◆ **Records from a data source**:
□ □ □ □ □

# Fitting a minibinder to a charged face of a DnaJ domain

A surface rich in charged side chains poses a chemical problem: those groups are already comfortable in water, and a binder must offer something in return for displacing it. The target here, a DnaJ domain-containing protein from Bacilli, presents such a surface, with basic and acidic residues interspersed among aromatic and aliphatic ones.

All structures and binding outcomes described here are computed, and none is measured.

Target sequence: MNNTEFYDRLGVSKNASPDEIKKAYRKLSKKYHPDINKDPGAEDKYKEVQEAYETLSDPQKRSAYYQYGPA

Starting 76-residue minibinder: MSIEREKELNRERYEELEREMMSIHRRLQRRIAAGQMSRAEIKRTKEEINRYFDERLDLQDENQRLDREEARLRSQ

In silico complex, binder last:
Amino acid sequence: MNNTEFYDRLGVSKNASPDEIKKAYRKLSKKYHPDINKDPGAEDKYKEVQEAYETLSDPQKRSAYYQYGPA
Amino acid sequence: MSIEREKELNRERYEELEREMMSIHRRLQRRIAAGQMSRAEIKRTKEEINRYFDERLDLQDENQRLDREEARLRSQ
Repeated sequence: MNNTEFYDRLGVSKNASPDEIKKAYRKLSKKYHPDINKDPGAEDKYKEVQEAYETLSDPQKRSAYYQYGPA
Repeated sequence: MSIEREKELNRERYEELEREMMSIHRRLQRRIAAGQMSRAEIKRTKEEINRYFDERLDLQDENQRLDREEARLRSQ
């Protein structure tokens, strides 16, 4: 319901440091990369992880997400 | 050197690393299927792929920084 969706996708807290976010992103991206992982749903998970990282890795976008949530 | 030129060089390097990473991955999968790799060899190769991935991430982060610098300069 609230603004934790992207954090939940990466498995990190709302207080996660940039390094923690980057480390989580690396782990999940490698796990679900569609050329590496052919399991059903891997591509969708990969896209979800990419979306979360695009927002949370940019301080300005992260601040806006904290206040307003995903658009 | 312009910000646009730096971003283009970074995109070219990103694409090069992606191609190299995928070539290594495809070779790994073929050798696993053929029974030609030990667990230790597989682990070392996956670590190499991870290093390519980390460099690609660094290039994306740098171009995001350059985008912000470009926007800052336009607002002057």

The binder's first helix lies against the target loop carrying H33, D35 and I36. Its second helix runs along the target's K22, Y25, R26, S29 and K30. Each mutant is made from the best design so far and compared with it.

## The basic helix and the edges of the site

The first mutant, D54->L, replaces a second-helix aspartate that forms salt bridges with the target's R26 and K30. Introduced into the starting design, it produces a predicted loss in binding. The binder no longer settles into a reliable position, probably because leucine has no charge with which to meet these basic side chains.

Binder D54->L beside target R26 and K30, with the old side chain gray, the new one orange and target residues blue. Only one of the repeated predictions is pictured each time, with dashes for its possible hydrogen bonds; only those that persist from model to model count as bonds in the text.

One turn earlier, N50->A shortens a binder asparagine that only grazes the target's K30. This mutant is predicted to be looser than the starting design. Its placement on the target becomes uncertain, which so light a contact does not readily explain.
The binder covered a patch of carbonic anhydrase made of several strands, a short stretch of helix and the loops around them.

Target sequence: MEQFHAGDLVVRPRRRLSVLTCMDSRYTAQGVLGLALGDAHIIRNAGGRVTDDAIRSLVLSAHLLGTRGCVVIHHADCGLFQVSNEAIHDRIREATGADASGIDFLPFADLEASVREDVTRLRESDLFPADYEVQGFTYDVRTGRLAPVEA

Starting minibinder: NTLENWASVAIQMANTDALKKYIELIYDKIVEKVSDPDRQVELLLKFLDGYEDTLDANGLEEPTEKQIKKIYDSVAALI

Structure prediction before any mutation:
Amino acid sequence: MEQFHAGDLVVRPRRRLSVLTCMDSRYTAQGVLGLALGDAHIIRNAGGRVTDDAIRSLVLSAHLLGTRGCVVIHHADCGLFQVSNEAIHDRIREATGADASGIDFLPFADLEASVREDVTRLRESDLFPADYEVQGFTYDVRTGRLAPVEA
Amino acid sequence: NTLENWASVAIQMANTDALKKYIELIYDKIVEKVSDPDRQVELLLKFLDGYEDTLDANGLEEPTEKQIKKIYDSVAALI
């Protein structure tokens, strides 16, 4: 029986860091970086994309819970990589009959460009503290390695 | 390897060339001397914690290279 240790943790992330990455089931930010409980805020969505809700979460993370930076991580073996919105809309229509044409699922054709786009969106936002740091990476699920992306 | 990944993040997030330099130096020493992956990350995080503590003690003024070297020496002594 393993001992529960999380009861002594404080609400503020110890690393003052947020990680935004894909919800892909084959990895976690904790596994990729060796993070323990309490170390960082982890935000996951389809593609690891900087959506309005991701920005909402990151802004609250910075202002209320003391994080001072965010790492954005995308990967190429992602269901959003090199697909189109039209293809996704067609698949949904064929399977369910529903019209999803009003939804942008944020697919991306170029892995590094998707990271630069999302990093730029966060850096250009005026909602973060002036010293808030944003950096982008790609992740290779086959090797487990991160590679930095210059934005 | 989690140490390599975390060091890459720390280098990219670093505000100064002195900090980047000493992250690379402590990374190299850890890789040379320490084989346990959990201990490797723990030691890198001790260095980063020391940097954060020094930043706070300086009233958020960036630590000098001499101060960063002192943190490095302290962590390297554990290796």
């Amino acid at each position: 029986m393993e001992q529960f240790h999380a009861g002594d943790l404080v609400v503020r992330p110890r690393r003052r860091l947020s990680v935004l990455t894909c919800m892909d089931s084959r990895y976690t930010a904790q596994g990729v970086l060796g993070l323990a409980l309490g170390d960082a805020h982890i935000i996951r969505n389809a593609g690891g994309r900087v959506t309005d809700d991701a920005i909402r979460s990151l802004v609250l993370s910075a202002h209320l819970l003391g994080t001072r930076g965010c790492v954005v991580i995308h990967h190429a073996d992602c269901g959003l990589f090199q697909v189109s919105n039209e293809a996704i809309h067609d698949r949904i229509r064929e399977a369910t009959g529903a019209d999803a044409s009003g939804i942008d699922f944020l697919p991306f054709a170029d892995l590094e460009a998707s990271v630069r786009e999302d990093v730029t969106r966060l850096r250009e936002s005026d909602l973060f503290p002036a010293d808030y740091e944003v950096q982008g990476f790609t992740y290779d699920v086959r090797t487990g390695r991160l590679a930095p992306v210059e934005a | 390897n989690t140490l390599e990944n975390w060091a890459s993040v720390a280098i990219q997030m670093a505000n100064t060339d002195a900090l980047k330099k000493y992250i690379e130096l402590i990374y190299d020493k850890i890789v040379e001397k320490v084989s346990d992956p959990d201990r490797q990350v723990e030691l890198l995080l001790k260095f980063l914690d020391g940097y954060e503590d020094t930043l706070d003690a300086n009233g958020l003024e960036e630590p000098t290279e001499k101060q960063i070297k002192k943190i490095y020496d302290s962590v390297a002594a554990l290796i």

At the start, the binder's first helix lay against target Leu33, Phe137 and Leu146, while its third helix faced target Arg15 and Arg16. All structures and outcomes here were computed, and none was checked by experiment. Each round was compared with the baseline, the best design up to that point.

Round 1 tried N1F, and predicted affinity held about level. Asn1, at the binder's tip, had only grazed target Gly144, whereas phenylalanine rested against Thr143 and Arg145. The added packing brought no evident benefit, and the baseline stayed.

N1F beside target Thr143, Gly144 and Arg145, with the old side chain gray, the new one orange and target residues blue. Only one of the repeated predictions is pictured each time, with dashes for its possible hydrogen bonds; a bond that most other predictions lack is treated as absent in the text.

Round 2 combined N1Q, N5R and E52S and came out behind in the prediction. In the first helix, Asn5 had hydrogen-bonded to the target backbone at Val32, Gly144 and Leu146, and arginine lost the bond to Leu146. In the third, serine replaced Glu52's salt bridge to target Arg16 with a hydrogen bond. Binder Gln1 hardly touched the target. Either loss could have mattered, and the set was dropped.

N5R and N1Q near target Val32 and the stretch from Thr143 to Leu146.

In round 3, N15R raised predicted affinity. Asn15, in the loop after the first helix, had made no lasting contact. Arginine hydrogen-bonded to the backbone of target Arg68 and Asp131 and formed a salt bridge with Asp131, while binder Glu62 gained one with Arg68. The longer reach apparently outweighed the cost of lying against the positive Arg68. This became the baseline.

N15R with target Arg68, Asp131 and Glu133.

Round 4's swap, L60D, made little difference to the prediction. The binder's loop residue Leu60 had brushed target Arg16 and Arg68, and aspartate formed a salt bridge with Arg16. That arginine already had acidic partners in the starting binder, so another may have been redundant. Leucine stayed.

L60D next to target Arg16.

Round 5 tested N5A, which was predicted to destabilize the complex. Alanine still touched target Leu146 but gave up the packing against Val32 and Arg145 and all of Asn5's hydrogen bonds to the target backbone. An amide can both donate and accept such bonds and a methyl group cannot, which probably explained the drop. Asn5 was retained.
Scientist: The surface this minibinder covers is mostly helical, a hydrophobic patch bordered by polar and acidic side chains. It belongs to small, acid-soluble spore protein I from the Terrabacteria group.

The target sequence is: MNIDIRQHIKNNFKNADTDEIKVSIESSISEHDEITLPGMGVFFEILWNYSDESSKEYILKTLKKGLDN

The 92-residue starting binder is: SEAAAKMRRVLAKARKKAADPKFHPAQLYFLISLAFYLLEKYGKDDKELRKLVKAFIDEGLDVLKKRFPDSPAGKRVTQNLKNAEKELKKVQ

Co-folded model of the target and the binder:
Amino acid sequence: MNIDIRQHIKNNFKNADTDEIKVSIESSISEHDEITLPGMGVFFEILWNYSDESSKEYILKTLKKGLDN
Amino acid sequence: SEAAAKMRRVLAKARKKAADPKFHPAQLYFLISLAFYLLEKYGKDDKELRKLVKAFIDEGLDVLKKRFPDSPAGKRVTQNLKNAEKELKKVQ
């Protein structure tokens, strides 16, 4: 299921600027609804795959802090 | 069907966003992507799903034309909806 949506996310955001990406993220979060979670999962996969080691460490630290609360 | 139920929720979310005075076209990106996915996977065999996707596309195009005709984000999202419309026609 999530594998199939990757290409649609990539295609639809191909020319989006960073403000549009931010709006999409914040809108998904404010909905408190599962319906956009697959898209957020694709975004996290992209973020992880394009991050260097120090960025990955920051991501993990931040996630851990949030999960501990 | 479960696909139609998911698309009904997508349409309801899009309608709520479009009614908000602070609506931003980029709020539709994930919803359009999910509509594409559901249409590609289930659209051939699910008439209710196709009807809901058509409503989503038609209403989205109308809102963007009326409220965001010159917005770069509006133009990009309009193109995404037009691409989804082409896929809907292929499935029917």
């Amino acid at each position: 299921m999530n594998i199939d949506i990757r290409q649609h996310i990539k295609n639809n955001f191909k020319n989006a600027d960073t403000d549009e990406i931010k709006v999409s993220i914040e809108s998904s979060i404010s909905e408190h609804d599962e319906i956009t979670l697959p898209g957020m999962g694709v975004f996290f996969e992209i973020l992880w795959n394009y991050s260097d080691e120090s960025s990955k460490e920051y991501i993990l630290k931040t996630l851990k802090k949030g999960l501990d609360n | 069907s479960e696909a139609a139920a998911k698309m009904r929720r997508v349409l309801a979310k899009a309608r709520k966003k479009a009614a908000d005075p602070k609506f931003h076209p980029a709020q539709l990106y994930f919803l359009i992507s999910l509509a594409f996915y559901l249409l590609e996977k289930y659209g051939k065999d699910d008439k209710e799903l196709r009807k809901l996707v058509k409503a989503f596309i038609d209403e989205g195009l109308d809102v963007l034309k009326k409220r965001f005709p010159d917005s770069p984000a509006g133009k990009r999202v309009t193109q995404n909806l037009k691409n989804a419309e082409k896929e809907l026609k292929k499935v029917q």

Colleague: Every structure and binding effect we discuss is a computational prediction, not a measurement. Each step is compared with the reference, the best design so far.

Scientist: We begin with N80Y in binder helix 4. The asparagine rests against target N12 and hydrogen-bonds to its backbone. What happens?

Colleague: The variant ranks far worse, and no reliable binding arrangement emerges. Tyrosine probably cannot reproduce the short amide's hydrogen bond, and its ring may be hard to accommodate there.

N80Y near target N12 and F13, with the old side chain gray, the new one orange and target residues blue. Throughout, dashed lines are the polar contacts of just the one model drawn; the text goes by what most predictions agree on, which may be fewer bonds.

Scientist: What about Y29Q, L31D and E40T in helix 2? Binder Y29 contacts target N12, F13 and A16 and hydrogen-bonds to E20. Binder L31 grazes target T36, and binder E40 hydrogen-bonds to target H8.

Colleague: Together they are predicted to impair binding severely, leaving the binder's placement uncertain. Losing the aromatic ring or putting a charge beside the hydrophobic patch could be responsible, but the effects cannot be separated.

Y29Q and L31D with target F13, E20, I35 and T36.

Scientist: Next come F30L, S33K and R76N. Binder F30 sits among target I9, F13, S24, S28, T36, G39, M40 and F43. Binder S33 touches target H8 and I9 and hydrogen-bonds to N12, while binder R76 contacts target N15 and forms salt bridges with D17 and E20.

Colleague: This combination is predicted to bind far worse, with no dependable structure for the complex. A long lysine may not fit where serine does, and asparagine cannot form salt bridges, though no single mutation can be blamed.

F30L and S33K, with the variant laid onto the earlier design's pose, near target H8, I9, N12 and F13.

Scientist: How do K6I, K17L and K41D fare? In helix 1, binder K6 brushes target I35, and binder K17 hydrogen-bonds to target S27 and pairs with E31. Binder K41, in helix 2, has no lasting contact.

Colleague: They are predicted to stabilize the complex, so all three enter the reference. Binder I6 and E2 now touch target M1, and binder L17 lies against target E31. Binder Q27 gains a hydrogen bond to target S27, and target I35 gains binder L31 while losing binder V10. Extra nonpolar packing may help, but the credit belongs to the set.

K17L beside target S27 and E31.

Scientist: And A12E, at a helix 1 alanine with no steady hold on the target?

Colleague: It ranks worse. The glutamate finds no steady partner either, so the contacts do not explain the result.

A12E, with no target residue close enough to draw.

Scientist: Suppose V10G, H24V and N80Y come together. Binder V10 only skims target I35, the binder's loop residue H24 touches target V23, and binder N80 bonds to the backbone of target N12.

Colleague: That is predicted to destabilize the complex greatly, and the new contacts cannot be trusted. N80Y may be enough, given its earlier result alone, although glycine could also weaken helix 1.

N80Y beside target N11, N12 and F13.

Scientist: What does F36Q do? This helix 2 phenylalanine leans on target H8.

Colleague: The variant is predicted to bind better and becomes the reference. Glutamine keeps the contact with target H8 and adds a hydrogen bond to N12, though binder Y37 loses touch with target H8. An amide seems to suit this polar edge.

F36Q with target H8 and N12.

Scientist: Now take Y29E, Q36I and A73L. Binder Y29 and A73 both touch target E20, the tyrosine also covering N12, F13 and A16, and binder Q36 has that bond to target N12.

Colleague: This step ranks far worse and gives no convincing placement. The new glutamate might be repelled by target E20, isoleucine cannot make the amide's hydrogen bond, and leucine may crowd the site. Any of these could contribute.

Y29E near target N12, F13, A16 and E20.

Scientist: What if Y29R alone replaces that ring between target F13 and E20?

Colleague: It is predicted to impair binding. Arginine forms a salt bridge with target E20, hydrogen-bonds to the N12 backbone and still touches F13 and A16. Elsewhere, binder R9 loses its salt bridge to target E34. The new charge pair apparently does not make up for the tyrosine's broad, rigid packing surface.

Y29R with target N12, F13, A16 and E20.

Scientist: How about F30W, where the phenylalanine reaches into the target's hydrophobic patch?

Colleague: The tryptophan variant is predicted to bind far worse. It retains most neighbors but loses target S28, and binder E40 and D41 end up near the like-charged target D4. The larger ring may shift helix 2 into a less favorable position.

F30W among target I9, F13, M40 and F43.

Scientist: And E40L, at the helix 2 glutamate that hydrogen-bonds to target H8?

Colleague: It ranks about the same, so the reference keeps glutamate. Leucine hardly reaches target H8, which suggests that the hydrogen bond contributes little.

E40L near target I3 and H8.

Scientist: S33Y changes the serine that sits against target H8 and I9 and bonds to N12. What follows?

□ □ □ □ □

Wherever the string "MNNTEFYDRLGVSKNASPDEIKKAYRKLSKKYHPDINKDPGAEDKYKEVQEAYETLSDPQKRSAYYQYGPA" occurs in the entries, copy that whole line.

Target sequence: MNNTEFYDRLGVSKNASPDEIKKAYRKLSKKYHPDINKDPGAEDKYKEVQEAYETLSDPQKRSAYYQYGPA
Amino acid sequence: MNNTEFYDRLGVSKNASPDEIKKAYRKLSKKYHPDINKDPGAEDKYKEVQEAYETLSDPQKRSAYYQYGPA
Repeated sequence: MNNTEFYDRLGVSKNASPDEIKKAYRKLSKKYHPDINKDPGAEDKYKEVQEAYETLSDPQKRSAYYQYGPA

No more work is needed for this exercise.